--- SUPPLIED DATA ---

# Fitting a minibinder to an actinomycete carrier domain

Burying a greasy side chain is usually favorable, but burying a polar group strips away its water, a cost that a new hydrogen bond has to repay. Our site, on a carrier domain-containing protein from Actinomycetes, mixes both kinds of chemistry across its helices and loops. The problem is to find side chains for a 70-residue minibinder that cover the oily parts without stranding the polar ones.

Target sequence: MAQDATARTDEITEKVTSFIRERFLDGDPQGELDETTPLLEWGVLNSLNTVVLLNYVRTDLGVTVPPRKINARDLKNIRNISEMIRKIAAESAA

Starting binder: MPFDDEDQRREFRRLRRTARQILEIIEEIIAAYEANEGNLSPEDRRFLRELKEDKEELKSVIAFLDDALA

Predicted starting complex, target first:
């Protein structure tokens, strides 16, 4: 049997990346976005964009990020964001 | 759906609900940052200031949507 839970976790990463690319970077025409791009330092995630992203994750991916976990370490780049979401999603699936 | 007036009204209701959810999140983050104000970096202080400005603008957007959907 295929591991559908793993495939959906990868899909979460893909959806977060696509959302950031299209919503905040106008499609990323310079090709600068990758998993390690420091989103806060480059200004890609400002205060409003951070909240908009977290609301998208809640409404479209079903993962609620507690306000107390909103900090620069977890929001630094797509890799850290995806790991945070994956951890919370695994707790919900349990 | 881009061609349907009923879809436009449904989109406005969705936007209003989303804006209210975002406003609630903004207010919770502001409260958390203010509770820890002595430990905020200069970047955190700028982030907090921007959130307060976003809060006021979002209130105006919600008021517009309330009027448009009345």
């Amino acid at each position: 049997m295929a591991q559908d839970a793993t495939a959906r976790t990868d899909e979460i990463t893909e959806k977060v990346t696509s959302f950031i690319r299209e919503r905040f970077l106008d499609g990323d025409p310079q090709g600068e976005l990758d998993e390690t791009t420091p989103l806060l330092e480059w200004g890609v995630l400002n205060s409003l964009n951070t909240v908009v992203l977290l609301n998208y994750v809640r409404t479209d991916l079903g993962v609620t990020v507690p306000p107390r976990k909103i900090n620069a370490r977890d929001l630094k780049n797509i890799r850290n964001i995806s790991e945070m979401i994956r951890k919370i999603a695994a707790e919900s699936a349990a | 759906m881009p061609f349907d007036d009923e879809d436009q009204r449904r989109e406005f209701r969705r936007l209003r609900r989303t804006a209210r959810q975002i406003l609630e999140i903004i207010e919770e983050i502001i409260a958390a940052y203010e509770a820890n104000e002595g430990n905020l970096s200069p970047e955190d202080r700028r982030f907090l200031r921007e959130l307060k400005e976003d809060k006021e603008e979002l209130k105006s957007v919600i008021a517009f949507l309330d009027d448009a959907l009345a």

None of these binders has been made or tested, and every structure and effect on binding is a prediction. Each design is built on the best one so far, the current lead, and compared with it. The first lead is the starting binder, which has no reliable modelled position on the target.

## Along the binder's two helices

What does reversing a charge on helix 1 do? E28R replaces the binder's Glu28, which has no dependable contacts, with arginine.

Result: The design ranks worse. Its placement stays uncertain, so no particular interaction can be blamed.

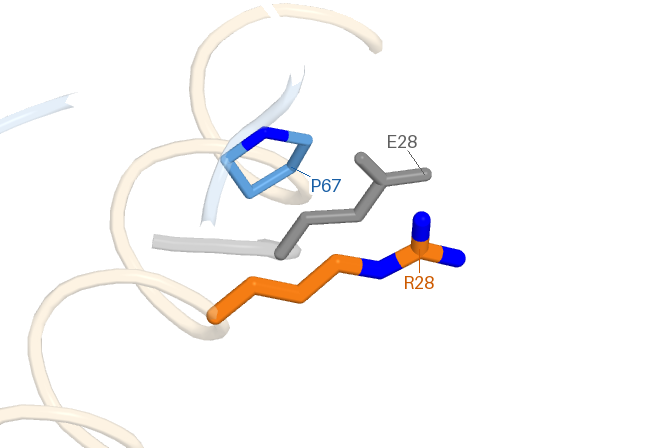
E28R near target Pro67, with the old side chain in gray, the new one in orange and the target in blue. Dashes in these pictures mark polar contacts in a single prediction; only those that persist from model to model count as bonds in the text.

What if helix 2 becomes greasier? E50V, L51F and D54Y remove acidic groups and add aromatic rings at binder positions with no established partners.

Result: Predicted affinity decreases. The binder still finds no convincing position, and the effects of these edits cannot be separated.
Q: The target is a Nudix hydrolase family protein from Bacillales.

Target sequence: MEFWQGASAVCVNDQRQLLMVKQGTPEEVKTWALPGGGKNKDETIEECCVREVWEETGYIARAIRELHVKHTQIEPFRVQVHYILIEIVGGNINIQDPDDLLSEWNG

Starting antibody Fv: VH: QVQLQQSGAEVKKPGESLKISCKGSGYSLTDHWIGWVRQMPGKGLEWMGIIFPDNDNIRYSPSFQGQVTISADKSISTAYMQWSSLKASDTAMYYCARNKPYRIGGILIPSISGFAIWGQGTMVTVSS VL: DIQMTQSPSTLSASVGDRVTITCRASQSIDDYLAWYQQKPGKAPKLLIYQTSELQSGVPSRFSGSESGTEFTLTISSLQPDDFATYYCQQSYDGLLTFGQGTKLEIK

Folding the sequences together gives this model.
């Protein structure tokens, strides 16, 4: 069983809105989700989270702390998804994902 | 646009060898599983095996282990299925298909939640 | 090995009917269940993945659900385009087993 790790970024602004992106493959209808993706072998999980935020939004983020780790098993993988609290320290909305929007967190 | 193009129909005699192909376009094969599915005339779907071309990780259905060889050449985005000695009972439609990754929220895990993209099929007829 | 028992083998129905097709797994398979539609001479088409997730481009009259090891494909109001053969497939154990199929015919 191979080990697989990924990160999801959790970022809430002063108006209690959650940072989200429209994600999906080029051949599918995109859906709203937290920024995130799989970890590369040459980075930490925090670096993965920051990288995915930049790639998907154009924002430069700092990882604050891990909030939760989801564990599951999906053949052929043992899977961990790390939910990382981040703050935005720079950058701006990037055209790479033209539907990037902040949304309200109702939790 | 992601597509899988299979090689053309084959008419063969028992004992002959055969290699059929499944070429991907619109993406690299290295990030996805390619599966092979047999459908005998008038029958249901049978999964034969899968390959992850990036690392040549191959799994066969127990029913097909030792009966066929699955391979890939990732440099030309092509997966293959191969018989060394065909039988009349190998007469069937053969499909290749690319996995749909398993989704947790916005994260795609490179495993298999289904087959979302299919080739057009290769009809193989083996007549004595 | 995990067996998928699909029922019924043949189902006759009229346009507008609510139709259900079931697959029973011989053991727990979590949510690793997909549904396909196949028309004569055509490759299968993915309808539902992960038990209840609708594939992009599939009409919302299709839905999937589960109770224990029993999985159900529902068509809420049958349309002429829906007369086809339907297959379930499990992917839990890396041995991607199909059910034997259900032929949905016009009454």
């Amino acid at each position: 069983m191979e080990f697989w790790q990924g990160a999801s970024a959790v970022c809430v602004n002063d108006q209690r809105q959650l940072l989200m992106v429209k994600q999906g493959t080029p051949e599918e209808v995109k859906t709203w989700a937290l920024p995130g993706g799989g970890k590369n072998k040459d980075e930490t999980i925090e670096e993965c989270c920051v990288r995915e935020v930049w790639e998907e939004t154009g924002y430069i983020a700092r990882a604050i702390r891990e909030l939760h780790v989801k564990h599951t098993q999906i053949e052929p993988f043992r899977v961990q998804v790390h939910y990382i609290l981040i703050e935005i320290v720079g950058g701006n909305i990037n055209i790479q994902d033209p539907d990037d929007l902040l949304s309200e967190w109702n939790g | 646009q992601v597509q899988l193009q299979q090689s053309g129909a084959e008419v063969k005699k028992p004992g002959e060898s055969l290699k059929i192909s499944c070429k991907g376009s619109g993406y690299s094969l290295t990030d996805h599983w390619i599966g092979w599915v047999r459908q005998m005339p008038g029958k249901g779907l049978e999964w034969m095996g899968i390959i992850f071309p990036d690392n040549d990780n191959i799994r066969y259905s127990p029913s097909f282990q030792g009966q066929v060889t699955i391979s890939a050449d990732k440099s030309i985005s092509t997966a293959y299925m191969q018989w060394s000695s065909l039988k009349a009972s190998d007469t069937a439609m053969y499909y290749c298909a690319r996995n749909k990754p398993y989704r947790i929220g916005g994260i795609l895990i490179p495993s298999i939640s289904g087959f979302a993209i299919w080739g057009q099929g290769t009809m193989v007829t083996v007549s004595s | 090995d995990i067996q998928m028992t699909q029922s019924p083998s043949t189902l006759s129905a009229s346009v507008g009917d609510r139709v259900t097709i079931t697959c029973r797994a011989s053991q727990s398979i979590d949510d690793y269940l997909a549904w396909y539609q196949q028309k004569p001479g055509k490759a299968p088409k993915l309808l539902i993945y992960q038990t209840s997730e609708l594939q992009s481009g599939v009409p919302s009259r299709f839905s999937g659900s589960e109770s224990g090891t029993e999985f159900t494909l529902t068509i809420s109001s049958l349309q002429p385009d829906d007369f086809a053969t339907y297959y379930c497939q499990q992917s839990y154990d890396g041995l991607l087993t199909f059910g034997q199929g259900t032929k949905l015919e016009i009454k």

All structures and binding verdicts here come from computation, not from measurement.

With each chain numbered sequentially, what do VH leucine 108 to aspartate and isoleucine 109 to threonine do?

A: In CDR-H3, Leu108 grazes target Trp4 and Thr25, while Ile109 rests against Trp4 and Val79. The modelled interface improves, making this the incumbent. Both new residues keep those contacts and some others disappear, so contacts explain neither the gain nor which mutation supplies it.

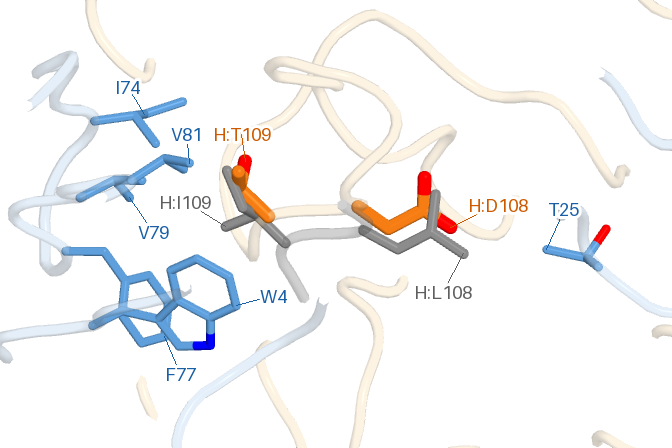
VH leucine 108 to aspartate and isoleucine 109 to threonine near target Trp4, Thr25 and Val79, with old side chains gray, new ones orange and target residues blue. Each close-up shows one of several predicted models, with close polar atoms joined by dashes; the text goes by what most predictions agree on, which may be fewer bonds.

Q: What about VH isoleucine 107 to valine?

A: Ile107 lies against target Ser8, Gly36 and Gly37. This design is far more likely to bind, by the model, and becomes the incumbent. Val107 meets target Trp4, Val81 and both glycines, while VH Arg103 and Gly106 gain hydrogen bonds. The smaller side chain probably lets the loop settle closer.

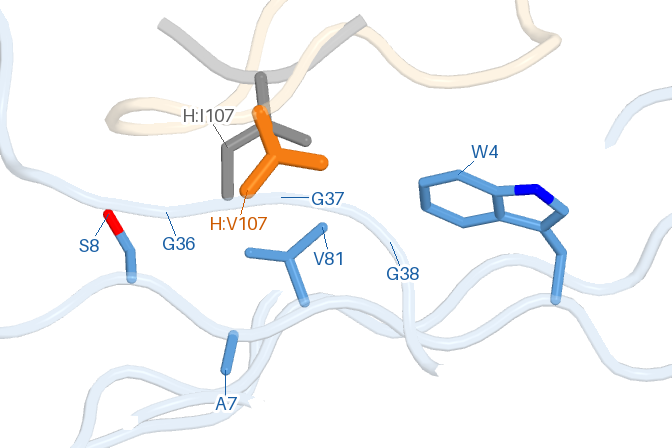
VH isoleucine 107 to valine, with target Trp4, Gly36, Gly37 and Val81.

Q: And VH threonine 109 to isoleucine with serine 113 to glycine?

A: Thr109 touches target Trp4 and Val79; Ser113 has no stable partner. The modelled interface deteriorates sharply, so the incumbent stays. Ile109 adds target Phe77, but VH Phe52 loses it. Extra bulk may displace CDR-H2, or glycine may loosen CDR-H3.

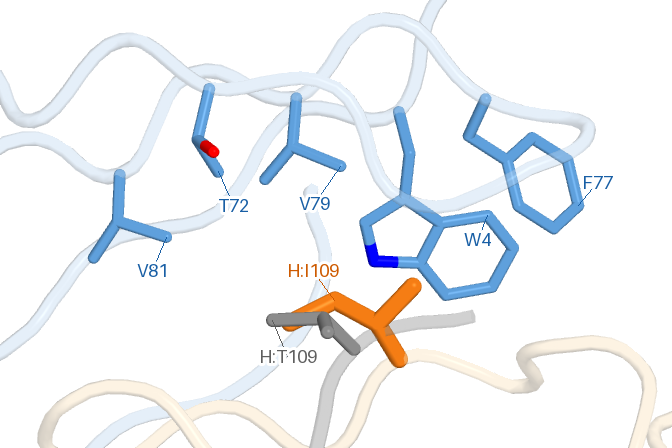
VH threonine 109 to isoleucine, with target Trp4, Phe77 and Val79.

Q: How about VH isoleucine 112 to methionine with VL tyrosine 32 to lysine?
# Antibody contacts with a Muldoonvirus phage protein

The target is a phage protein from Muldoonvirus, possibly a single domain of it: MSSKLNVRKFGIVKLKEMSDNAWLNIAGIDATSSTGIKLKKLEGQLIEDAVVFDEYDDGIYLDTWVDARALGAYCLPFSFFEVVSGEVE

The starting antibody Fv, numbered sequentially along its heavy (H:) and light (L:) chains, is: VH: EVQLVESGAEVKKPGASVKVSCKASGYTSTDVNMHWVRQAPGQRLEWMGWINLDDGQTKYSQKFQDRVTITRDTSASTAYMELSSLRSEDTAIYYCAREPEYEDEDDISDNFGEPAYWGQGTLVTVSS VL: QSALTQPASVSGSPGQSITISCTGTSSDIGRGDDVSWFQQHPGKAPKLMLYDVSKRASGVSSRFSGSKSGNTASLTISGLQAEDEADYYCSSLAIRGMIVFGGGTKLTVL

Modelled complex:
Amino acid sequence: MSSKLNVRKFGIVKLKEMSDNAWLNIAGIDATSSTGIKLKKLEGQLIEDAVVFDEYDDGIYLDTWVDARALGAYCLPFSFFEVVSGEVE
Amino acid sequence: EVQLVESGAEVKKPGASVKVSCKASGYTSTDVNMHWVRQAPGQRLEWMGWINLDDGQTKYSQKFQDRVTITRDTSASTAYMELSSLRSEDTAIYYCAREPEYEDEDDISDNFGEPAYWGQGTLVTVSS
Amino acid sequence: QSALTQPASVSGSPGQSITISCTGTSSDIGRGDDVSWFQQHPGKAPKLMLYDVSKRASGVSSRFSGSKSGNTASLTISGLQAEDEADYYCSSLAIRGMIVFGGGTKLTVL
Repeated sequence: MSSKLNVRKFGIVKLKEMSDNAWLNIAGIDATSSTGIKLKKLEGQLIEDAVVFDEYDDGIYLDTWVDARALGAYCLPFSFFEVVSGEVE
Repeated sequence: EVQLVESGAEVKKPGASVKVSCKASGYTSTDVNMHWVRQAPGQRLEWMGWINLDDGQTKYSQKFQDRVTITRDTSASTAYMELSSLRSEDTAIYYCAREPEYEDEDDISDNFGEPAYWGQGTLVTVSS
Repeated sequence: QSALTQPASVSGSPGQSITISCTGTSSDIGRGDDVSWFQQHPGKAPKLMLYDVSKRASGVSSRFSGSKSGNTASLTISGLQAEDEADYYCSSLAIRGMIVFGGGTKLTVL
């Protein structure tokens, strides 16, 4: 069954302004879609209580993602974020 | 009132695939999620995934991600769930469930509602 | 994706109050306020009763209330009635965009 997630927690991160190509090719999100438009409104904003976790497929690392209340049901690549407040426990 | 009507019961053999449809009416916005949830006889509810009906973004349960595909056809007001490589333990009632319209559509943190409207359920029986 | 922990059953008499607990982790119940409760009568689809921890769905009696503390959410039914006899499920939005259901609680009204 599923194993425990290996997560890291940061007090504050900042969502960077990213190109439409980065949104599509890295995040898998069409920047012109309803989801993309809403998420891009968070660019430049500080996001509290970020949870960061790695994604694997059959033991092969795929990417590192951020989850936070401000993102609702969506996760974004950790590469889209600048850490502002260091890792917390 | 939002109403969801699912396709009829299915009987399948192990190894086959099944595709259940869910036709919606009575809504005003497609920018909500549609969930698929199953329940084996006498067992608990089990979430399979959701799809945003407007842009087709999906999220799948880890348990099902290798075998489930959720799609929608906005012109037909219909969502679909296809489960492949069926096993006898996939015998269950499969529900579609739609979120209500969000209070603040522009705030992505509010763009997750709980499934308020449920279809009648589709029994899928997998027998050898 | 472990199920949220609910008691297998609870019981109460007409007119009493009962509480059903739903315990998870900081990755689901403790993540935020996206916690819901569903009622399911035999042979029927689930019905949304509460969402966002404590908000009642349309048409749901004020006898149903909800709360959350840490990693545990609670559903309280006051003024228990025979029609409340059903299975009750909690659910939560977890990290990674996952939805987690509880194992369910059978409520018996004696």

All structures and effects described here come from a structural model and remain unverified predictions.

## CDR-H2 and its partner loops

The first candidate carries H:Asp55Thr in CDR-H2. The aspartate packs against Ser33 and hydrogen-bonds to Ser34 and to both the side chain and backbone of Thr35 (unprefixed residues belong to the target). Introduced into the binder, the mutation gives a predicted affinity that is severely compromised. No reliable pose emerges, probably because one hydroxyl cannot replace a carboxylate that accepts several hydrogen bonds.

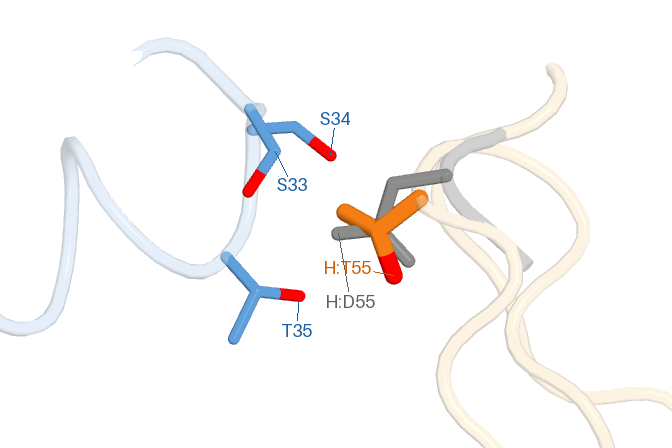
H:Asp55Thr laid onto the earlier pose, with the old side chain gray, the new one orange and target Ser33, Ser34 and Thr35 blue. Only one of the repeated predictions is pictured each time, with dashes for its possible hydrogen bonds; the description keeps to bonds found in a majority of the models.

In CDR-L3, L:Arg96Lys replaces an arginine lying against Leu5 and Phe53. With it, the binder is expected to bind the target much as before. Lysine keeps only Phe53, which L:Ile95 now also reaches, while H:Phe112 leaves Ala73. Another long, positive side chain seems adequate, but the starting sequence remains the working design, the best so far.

---

▶ [PROBLEM STATEMENT] Take each line above that holds the string "contacts" and copy it.

▶ [RESPONSE TO THIS TASK]
What does reversing a charge on helix 1 do? E28R replaces the binder's Glu28, which has no dependable contacts, with arginine.
E28R near target Pro67, with the old side chain in gray, the new one in orange and the target in blue. Dashes in these pictures mark polar contacts in a single prediction; only those that persist from model to model count as bonds in the text.
A: In CDR-H3, Leu108 grazes target Trp4 and Thr25, while Ile109 rests against Trp4 and Val79. The modelled interface improves, making this the incumbent. Both new residues keep those contacts and some others disappear, so contacts explain neither the gain nor which mutation supplies it.
# Antibody contacts with a Muldoonvirus phage protein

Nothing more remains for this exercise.